Фрол Гордеевич потянулся к чайнику. Нацедил чашку густого плиточного чая, пододвинул деревянную миску с малиной. И снова захрустели страницы зелененькой книжки в проворных пальцах мастера. Андрей настороженно ловил каждое его движение, как ученик на экзамене.
— Так, так! Значит, вы, господин Шестов, родились и проживали в Екатеринбурге?
Не успел Андрей сообразить, а старик уже присел рядом, захватил его руки в свои и дружелюбно воскликнул:
— Бывал, бывал там! Земляки — и сам я екатеринбургский.
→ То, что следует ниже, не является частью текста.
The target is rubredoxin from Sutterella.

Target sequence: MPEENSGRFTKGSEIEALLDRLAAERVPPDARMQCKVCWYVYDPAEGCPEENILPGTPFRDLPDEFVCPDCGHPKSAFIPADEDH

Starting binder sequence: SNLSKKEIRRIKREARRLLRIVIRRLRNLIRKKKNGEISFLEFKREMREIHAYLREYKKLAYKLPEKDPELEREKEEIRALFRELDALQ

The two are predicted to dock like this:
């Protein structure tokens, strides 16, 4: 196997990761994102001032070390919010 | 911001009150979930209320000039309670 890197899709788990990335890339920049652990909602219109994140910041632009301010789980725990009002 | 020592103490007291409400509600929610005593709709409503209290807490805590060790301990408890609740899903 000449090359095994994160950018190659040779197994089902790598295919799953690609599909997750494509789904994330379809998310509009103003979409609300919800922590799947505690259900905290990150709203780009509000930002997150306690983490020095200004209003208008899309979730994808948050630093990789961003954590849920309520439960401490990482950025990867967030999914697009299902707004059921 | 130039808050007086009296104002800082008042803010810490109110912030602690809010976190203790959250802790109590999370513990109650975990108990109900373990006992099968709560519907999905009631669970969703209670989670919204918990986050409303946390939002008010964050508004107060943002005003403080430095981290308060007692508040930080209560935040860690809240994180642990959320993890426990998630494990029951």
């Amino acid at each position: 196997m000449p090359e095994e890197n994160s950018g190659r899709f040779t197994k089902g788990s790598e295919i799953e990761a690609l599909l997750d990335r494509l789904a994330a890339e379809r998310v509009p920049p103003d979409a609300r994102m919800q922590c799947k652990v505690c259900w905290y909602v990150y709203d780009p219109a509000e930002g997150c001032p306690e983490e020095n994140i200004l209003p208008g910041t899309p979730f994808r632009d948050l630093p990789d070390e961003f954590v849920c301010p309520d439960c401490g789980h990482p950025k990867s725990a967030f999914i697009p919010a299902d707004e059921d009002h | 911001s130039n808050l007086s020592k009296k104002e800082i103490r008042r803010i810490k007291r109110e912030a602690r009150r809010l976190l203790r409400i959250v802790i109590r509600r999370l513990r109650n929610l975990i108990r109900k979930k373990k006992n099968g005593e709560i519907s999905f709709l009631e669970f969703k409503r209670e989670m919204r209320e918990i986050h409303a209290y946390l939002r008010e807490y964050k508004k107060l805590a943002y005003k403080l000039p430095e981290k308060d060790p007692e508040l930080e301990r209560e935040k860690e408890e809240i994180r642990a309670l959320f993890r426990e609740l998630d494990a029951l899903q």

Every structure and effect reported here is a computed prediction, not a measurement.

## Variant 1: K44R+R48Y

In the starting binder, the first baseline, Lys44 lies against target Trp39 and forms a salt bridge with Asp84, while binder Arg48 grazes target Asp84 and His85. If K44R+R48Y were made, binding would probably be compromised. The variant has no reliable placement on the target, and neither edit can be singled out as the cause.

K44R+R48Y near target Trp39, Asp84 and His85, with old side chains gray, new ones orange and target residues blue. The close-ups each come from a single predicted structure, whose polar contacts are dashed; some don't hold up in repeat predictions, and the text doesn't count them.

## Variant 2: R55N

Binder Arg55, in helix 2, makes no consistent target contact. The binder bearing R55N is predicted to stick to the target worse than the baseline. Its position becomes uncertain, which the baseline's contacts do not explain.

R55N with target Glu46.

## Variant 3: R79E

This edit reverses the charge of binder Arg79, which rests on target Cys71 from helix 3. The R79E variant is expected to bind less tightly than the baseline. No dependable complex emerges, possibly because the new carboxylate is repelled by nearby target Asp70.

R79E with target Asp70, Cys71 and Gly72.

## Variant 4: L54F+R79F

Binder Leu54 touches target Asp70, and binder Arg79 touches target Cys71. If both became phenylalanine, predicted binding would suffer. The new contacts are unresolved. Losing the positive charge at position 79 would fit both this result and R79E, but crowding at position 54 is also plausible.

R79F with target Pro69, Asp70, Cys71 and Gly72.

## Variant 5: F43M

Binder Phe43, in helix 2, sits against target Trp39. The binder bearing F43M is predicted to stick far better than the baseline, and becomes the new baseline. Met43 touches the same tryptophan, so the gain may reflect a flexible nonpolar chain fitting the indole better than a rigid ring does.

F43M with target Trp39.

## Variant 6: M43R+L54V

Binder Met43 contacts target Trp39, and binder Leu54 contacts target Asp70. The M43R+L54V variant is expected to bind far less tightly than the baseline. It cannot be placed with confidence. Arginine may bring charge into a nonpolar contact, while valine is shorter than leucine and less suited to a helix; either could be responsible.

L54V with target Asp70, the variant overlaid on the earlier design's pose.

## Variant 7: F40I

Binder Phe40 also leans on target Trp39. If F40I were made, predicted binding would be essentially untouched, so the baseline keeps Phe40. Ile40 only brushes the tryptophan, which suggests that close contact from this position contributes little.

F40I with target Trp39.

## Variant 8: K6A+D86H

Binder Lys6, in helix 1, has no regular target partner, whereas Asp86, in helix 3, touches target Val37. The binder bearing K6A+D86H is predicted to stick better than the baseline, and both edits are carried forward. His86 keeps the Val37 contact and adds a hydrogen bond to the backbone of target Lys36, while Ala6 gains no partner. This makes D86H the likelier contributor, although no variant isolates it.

Вошедшая Екатерина Семеновна хотела что-то сказать. Фрол Гордеевич приложил палец к губам и продолжал в дружеском снисходительном тоне:
— А ну, расскажите, каков Екатеринбург, где театр, какие и где магазины стоят…
Старик петушком пробежал по горнице, остановился перед Андреем, строгий и неумолимый.
— Ах, вот как! Плохо помните? Мы не спешим, господин Шестов, подумайте за решеткой, волчья сыть… Понял? Надо душой во все проникнуть, чувствовать каждую минуту, кто ты теперь есть. Надо забыть прошлую жизнь. Вот что такое конспирация! Дело не только в пачпорте. Назвался мичманом, будь мичманом, завтра попом — будь попом, забудь, кем ты был. Если этого добьешься — жить будешь, нет — пеняй на себя, никого, язви тя, не вини. Эдак-то!
— Хватит травить человека, — сострадательно заметила Екатерина Семеновна, — гляди, отец, он на себя не похож.
— Ничего! В учении тяжело, говорил Суворов, в бою легче.
Фрол Гордеевич бросил паспорт в огонь.
— В бане запру и ни шагу, пока новый пачпорт не принесу. Не вешай головы. Они хитры, но и мы не вислоухие. Документик будет настоящий. Только забудь, что ты Андрей Коваль, и тогда с богом в путь-дорогу.
В тесовой крохотной баньке висел плотный пар. Пахло смородиной и ландышем.
— Вот это да, язви тя! — почесываясь, восторженно восклицал Фрол Гордеевич. — Царская банька!
Сполоснувшись водой, залез на полок и, покряхтывая, хлестал себя веником до изнеможения. И когда стало трудно дышать, медленно сполз на пол, растянулся во весь рост, хватал широко раскрытым ртом обжигающий воздух.